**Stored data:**
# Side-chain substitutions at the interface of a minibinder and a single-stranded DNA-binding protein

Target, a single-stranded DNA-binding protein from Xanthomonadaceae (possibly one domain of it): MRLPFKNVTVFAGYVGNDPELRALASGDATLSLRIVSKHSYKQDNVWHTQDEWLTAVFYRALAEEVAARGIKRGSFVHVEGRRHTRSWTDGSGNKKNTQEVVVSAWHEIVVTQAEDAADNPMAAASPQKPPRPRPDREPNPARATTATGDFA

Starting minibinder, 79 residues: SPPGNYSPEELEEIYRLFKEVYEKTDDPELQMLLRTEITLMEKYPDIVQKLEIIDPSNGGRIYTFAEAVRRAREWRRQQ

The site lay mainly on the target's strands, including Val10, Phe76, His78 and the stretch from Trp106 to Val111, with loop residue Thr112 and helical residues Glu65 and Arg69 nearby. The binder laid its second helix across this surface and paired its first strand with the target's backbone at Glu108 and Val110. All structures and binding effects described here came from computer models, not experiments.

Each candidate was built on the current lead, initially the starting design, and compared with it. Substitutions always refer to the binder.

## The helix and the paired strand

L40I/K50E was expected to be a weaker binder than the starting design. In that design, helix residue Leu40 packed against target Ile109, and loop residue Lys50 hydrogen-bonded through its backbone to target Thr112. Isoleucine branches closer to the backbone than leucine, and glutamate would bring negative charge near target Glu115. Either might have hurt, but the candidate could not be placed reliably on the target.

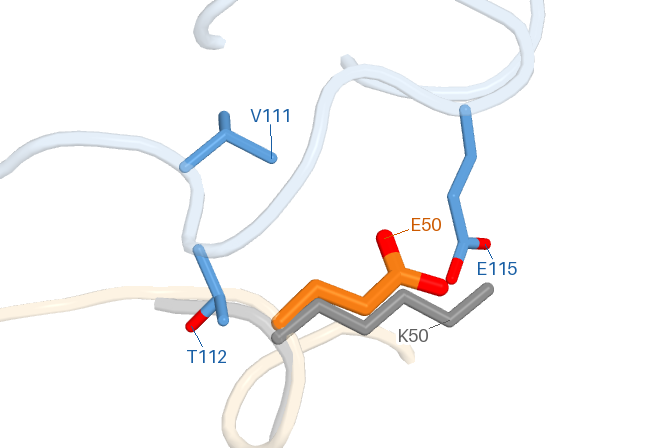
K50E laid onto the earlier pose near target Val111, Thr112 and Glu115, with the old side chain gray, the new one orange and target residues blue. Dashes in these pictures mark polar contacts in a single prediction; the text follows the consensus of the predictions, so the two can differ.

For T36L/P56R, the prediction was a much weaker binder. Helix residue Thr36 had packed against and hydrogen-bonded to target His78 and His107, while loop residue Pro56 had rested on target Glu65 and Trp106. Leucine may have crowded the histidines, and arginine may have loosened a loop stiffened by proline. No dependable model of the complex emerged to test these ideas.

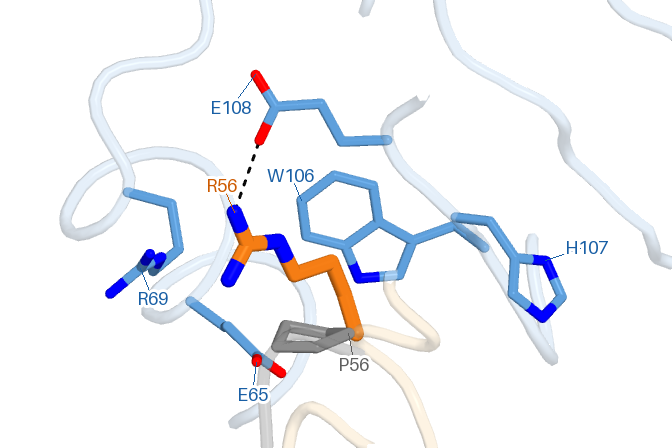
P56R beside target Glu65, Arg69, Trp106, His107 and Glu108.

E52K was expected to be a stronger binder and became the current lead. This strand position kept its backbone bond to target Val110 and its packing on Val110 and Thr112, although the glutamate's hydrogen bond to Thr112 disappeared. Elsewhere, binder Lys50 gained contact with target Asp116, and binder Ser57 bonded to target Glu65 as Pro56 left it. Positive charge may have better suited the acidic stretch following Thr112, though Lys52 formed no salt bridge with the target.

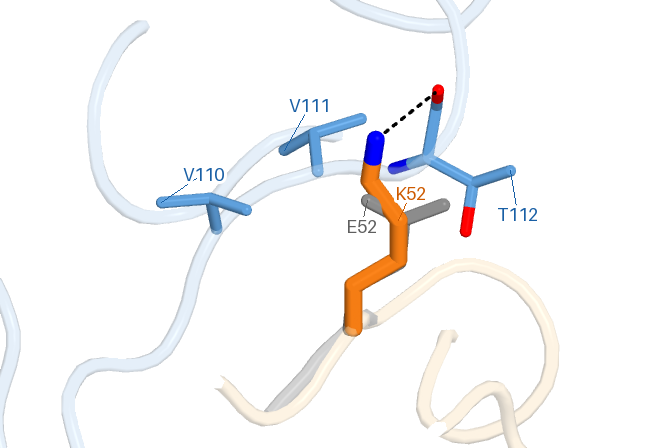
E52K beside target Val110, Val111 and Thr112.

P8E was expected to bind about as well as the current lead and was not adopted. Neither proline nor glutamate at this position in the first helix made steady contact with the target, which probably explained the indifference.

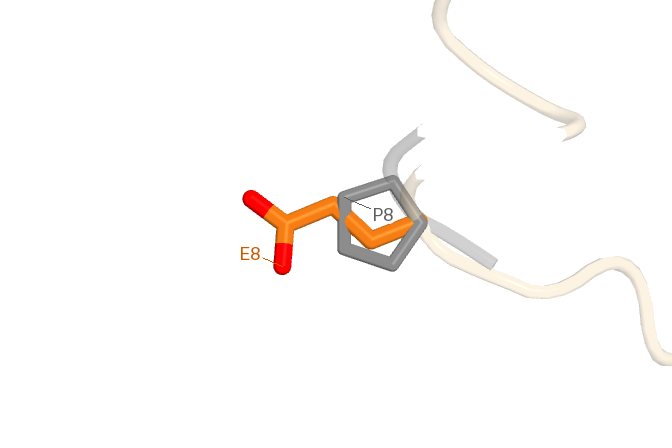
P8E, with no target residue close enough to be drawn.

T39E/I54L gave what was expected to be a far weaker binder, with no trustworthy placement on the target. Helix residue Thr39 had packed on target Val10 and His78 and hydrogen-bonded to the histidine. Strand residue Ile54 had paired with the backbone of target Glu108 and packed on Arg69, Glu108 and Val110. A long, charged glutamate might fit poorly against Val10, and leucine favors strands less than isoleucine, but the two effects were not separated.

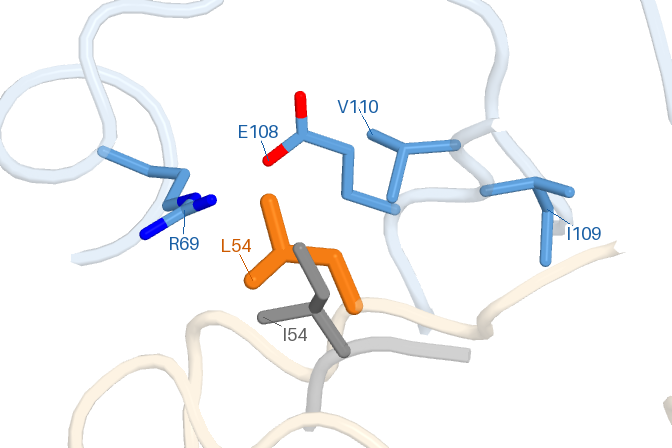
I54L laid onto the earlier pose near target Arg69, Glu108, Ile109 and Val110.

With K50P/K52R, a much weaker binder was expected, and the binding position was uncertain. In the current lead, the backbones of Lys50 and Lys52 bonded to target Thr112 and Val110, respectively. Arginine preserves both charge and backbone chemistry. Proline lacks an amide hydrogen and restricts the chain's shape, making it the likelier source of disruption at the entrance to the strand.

**Exercise goal:**
A count alone is required. How many lines in the entries contain the string "prediction"?

**Response box:**
2